• **Stored items**:
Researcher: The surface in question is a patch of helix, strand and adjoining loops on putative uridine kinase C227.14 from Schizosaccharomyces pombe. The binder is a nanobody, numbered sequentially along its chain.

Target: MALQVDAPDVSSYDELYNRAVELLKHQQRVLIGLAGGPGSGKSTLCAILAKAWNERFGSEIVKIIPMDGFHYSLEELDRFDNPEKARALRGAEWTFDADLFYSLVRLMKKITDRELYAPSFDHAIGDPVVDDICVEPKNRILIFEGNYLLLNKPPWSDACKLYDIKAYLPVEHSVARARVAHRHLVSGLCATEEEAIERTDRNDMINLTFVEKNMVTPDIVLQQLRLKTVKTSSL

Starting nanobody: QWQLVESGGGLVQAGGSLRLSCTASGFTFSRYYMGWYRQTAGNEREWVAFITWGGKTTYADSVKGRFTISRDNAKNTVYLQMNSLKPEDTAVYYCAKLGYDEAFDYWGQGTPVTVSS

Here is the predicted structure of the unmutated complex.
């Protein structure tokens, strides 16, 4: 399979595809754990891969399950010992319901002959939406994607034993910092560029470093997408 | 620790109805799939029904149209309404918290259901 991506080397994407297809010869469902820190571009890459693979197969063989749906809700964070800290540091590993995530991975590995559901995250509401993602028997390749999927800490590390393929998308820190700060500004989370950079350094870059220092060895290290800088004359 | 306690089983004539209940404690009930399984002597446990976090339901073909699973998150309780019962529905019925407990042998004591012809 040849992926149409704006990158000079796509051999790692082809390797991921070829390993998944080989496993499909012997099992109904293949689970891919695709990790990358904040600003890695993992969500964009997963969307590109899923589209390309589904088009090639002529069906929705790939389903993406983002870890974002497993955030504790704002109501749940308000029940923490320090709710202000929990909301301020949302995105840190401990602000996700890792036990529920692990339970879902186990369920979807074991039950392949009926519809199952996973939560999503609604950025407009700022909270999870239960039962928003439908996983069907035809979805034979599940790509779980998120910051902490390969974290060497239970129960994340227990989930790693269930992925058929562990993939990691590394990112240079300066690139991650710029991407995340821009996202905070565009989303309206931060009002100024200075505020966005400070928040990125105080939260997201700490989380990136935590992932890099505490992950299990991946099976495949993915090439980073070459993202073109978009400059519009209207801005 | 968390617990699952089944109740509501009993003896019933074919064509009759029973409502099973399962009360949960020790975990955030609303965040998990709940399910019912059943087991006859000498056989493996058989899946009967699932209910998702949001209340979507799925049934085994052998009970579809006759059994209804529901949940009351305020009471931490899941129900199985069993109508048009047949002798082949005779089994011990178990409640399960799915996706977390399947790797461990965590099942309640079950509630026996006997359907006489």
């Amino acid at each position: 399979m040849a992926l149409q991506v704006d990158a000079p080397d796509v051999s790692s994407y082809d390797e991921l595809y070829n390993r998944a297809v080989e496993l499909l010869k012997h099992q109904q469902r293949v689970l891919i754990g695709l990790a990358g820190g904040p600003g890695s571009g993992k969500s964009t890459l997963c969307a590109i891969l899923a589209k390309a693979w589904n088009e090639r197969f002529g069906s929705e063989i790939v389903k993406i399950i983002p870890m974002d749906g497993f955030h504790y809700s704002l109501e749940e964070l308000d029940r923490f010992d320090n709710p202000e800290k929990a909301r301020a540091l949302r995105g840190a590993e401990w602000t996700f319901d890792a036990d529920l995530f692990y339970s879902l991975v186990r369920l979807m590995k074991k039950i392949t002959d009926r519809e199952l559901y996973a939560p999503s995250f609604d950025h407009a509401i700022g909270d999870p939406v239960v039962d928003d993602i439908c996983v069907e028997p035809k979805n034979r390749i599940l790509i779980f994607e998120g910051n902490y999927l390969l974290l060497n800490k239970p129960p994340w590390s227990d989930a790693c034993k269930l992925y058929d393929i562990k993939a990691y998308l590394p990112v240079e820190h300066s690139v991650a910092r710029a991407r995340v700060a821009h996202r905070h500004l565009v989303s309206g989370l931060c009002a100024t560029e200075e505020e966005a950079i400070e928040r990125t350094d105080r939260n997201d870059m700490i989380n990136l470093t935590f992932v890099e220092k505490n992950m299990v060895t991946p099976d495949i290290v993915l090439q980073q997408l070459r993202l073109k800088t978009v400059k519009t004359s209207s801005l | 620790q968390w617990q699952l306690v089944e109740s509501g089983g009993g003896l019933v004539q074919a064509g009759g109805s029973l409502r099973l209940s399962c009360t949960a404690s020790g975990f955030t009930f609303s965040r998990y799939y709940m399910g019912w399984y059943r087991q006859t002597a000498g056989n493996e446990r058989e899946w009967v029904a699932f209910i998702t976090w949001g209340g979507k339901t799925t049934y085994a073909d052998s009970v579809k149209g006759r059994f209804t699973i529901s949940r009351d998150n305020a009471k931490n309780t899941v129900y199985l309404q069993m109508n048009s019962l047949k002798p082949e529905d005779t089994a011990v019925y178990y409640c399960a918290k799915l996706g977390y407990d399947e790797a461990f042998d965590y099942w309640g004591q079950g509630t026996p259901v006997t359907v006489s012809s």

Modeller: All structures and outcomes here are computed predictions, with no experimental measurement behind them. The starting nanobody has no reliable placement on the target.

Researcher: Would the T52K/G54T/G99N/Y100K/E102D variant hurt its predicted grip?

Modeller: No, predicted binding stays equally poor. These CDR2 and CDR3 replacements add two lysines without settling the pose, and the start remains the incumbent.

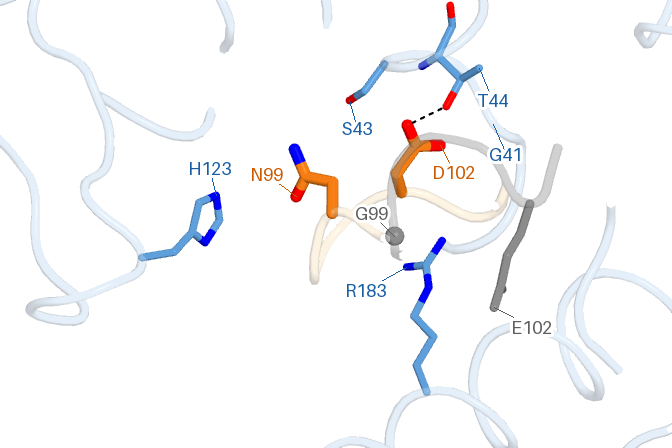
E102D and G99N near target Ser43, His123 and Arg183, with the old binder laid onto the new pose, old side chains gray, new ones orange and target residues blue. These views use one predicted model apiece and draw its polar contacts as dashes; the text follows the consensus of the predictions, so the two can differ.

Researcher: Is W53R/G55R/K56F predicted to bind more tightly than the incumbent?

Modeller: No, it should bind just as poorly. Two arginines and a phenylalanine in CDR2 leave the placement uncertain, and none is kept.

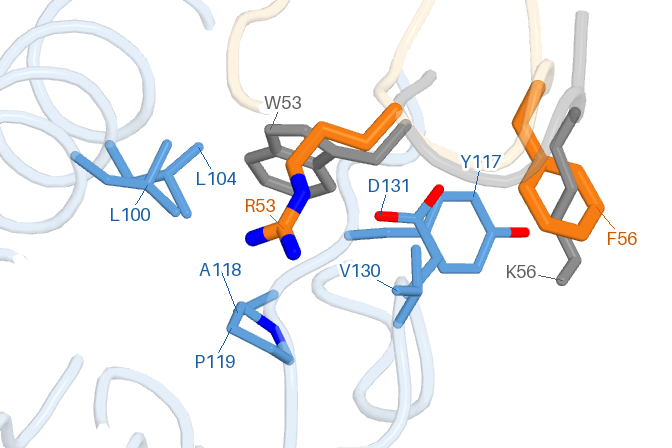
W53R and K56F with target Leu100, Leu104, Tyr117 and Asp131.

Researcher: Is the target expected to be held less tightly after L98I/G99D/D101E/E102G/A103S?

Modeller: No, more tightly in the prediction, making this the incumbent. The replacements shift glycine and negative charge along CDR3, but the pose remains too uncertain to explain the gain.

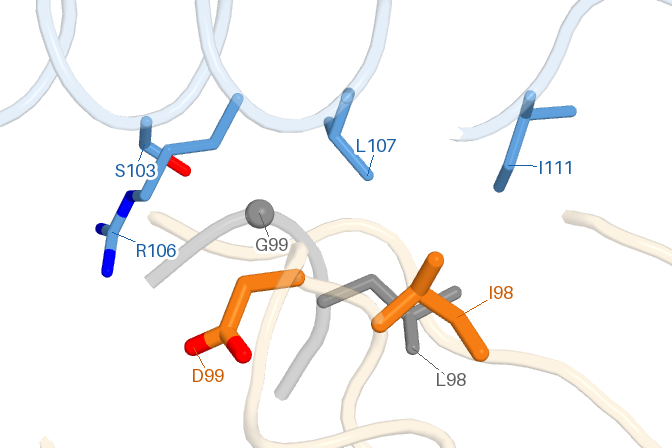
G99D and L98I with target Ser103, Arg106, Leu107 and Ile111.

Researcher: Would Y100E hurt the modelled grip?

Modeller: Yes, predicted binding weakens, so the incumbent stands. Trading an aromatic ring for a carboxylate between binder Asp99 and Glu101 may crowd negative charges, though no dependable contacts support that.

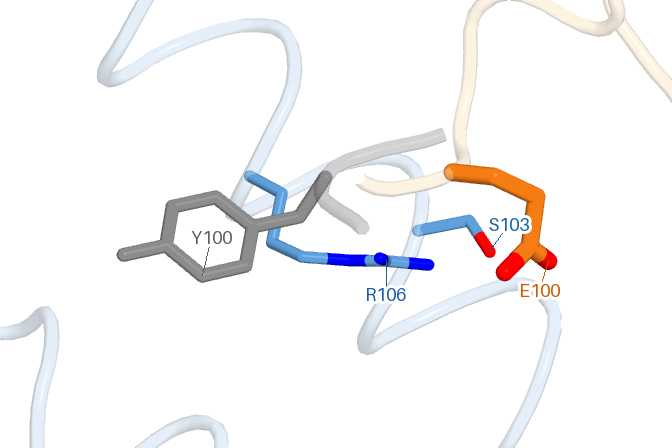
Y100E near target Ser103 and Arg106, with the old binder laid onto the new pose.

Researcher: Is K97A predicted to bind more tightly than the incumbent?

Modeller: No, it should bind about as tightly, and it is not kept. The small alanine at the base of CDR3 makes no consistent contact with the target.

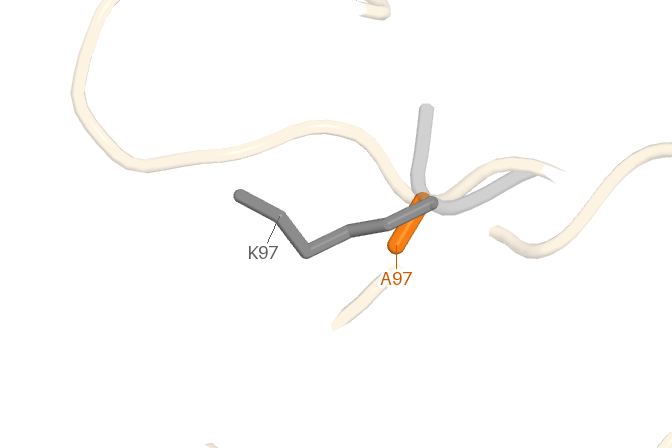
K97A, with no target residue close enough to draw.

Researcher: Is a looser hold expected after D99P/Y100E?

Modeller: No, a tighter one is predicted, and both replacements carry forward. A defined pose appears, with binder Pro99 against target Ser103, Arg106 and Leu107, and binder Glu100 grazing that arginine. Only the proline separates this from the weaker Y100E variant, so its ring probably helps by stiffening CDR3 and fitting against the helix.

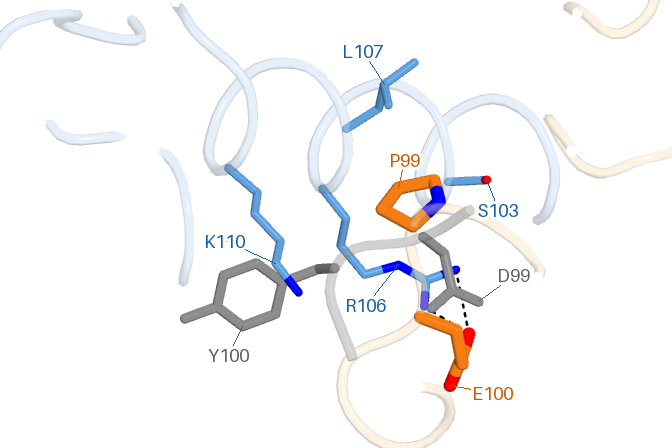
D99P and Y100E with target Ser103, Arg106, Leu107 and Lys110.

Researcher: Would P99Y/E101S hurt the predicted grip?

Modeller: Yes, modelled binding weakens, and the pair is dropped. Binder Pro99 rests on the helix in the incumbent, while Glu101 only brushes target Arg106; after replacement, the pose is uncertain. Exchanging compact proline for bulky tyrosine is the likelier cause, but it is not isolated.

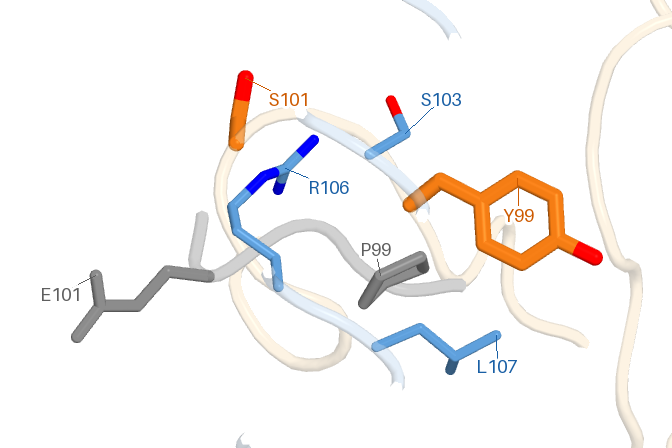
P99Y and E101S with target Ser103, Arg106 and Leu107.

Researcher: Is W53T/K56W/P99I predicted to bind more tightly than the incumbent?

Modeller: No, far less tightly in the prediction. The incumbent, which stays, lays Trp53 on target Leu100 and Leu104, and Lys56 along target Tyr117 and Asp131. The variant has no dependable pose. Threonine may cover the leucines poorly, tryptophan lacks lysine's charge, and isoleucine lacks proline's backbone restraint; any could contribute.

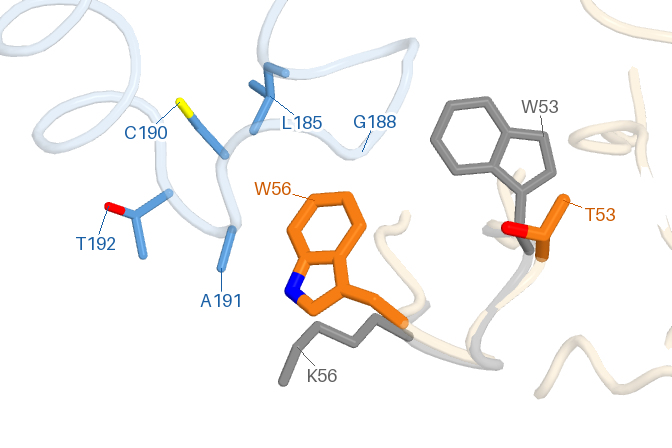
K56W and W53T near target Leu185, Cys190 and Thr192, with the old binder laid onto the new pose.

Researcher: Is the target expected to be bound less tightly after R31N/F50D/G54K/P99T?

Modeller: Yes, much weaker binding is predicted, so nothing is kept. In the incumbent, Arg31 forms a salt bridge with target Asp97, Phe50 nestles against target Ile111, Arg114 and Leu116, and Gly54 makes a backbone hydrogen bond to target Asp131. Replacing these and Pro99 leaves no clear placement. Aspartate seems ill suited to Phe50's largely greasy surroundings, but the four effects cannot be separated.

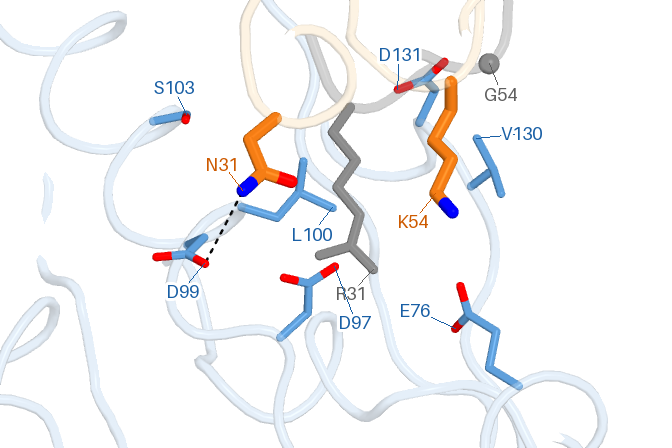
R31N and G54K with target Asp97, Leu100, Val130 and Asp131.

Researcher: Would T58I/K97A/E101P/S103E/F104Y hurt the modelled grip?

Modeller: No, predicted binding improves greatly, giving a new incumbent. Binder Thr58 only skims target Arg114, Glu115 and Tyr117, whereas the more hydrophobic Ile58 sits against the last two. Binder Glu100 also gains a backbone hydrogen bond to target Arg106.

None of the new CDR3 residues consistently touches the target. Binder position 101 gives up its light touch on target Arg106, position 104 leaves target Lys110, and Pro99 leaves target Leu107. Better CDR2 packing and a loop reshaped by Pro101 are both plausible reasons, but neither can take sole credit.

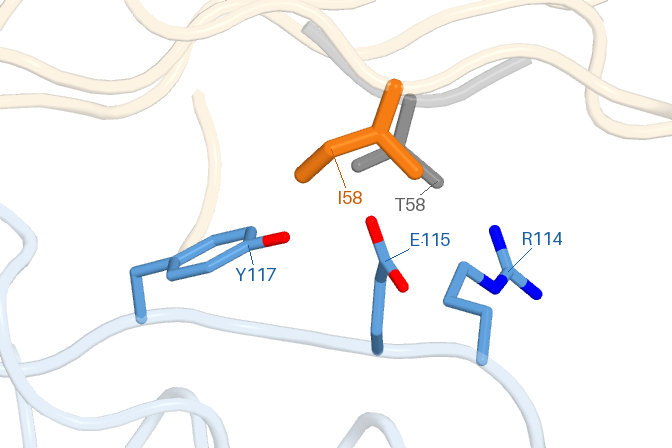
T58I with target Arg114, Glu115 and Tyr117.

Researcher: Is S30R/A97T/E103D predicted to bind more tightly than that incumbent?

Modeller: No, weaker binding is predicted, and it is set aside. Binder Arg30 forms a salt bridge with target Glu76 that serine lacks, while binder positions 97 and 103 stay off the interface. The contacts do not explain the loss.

• **Task prompt**: Return every line above that contains the word "grip".

• **Task solution**:
Researcher: Would the T52K/G54T/G99N/Y100K/E102D variant hurt its predicted grip?
Researcher: Would Y100E hurt the modelled grip?
Researcher: Would P99Y/E101S hurt the predicted grip?
Researcher: Would T58I/K97A/E101P/S103E/F104Y hurt the modelled grip?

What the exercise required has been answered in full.